-- Exercise aim --
When you respond, restate each record exactly as it is given.

-- Given data --

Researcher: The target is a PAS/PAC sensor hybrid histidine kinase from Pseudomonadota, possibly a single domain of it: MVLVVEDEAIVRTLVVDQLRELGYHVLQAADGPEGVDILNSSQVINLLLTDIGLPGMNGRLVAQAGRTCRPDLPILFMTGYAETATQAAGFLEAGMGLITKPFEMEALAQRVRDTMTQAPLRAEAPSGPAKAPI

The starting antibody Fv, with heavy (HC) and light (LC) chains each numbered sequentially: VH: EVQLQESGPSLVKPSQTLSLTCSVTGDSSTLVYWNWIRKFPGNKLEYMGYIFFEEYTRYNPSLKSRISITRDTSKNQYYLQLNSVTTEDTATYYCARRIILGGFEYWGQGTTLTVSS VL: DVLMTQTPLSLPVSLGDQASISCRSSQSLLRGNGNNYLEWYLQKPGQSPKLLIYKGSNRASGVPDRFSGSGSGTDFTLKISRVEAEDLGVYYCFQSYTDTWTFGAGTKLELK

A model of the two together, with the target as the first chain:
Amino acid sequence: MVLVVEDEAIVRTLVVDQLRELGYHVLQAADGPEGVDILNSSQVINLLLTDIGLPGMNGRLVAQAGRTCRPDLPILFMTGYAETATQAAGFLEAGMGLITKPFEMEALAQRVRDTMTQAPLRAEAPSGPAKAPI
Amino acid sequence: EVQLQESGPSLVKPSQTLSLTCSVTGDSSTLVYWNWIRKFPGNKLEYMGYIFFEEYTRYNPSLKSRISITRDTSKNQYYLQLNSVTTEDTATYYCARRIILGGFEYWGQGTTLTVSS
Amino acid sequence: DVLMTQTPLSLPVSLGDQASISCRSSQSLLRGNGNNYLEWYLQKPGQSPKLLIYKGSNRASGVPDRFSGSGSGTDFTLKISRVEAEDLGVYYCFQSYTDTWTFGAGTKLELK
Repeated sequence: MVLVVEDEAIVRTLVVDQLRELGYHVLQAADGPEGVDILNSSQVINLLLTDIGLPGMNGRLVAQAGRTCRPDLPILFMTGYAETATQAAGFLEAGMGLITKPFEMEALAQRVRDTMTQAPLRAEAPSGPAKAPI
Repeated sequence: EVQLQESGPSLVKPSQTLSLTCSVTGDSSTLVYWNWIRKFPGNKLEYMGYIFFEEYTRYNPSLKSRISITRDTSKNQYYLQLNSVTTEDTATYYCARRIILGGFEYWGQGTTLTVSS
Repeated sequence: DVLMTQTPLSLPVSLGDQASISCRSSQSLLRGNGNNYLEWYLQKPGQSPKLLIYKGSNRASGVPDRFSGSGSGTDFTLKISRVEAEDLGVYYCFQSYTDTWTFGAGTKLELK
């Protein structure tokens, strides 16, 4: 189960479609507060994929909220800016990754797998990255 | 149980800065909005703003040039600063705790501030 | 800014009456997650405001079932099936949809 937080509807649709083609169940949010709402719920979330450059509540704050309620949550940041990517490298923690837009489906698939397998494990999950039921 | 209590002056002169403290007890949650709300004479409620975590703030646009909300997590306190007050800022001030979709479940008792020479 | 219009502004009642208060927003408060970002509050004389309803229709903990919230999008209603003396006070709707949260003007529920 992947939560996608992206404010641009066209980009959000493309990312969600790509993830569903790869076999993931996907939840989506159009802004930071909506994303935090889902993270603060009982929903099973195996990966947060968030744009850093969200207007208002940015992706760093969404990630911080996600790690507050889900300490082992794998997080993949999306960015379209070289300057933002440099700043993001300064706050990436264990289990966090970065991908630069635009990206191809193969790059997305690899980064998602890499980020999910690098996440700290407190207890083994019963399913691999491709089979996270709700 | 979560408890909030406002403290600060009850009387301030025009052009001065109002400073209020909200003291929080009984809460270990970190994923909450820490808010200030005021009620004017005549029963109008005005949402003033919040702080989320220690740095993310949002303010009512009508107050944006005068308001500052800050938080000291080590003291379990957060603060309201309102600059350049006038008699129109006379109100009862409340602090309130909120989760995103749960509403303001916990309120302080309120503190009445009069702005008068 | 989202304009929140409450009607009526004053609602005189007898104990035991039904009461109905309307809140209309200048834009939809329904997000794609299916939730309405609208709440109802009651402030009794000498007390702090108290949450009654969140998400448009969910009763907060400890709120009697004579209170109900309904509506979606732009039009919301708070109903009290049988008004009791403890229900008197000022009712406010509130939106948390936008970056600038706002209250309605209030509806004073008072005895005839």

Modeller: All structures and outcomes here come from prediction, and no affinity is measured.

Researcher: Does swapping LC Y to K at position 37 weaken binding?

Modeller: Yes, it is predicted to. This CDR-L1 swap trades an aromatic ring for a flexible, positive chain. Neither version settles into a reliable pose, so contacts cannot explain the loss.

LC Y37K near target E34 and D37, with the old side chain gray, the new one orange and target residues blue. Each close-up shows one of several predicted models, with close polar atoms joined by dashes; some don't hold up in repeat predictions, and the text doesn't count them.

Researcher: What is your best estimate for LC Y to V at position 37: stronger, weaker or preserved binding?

-- Task response --
Researcher: The target is a PAS/PAC sensor hybrid histidine kinase from Pseudomonadota, possibly a single domain of it: MVLVVEDEAIVRTLVVDQLRELGYHVLQAADGPEGVDILNSSQVINLLLTDIGLPGMNGRLVAQAGRTCRPDLPILFMTGYAETATQAAGFLEAGMGLITKPFEMEALAQRVRDTMTQAPLRAEAPSGPAKAPI

The starting antibody Fv, with heavy (HC) and light (LC) chains each numbered sequentially: VH: EVQLQESGPSLVKPSQTLSLTCSVTGDSSTLVYWNWIRKFPGNKLEYMGYIFFEEYTRYNPSLKSRISITRDTSKNQYYLQLNSVTTEDTATYYCARRIILGGFEYWGQGTTLTVSS VL: DVLMTQTPLSLPVSLGDQASISCRSSQSLLRGNGNNYLEWYLQKPGQSPKLLIYKGSNRASGVPDRFSGSGSGTDFTLKISRVEAEDLGVYYCFQSYTDTWTFGAGTKLELK

A model of the two together, with the target as the first chain:
Amino acid sequence: MVLVVEDEAIVRTLVVDQLRELGYHVLQAADGPEGVDILNSSQVINLLLTDIGLPGMNGRLVAQAGRTCRPDLPILFMTGYAETATQAAGFLEAGMGLITKPFEMEALAQRVRDTMTQAPLRAEAPSGPAKAPI
Amino acid sequence: EVQLQESGPSLVKPSQTLSLTCSVTGDSSTLVYWNWIRKFPGNKLEYMGYIFFEEYTRYNPSLKSRISITRDTSKNQYYLQLNSVTTEDTATYYCARRIILGGFEYWGQGTTLTVSS
Amino acid sequence: DVLMTQTPLSLPVSLGDQASISCRSSQSLLRGNGNNYLEWYLQKPGQSPKLLIYKGSNRASGVPDRFSGSGSGTDFTLKISRVEAEDLGVYYCFQSYTDTWTFGAGTKLELK
Repeated sequence: MVLVVEDEAIVRTLVVDQLRELGYHVLQAADGPEGVDILNSSQVINLLLTDIGLPGMNGRLVAQAGRTCRPDLPILFMTGYAETATQAAGFLEAGMGLITKPFEMEALAQRVRDTMTQAPLRAEAPSGPAKAPI
Repeated sequence: EVQLQESGPSLVKPSQTLSLTCSVTGDSSTLVYWNWIRKFPGNKLEYMGYIFFEEYTRYNPSLKSRISITRDTSKNQYYLQLNSVTTEDTATYYCARRIILGGFEYWGQGTTLTVSS
Repeated sequence: DVLMTQTPLSLPVSLGDQASISCRSSQSLLRGNGNNYLEWYLQKPGQSPKLLIYKGSNRASGVPDRFSGSGSGTDFTLKISRVEAEDLGVYYCFQSYTDTWTFGAGTKLELK
């Protein structure tokens, strides 16, 4: 189960479609507060994929909220800016990754797998990255 | 149980800065909005703003040039600063705790501030 | 800014009456997650405001079932099936949809 937080509807649709083609169940949010709402719920979330450059509540704050309620949550940041990517490298923690837009489906698939397998494990999950039921 | 209590002056002169403290007890949650709300004479409620975590703030646009909300997590306190007050800022001030979709479940008792020479 | 219009502004009642208060927003408060970002509050004389309803229709903990919230999008209603003396006070709707949260003007529920 992947939560996608992206404010641009066209980009959000493309990312969600790509993830569903790869076999993931996907939840989506159009802004930071909506994303935090889902993270603060009982929903099973195996990966947060968030744009850093969200207007208002940015992706760093969404990630911080996600790690507050889900300490082992794998997080993949999306960015379209070289300057933002440099700043993001300064706050990436264990289990966090970065991908630069635009990206191809193969790059997305690899980064998602890499980020999910690098996440700290407190207890083994019963399913691999491709089979996270709700 | 979560408890909030406002403290600060009850009387301030025009052009001065109002400073209020909200003291929080009984809460270990970190994923909450820490808010200030005021009620004017005549029963109008005005949402003033919040702080989320220690740095993310949002303010009512009508107050944006005068308001500052800050938080000291080590003291379990957060603060309201309102600059350049006038008699129109006379109100009862409340602090309130909120989760995103749960509403303001916990309120302080309120503190009445009069702005008068 | 989202304009929140409450009607009526004053609602005189007898104990035991039904009461109905309307809140209309200048834009939809329904997000794609299916939730309405609208709440109802009651402030009794000498007390702090108290949450009654969140998400448009969910009763907060400890709120009697004579209170109900309904509506979606732009039009919301708070109903009290049988008004009791403890229900008197000022009712406010509130939106948390936008970056600038706002209250309605209030509806004073008072005895005839």

Modeller: All structures and outcomes here come from prediction, and no affinity is measured.

Researcher: Does swapping LC Y to K at position 37 weaken binding?

Modeller: Yes, it is predicted to. This CDR-L1 swap trades an aromatic ring for a flexible, positive chain. Neither version settles into a reliable pose, so contacts cannot explain the loss.

LC Y37K near target E34 and D37, with the old side chain gray, the new one orange and target residues blue. Each close-up shows one of several predicted models, with close polar atoms joined by dashes; some don't hold up in repeat predictions, and the text doesn't count them.

Researcher: What is your best estimate for LC Y to V at position 37: stronger, weaker or preserved binding?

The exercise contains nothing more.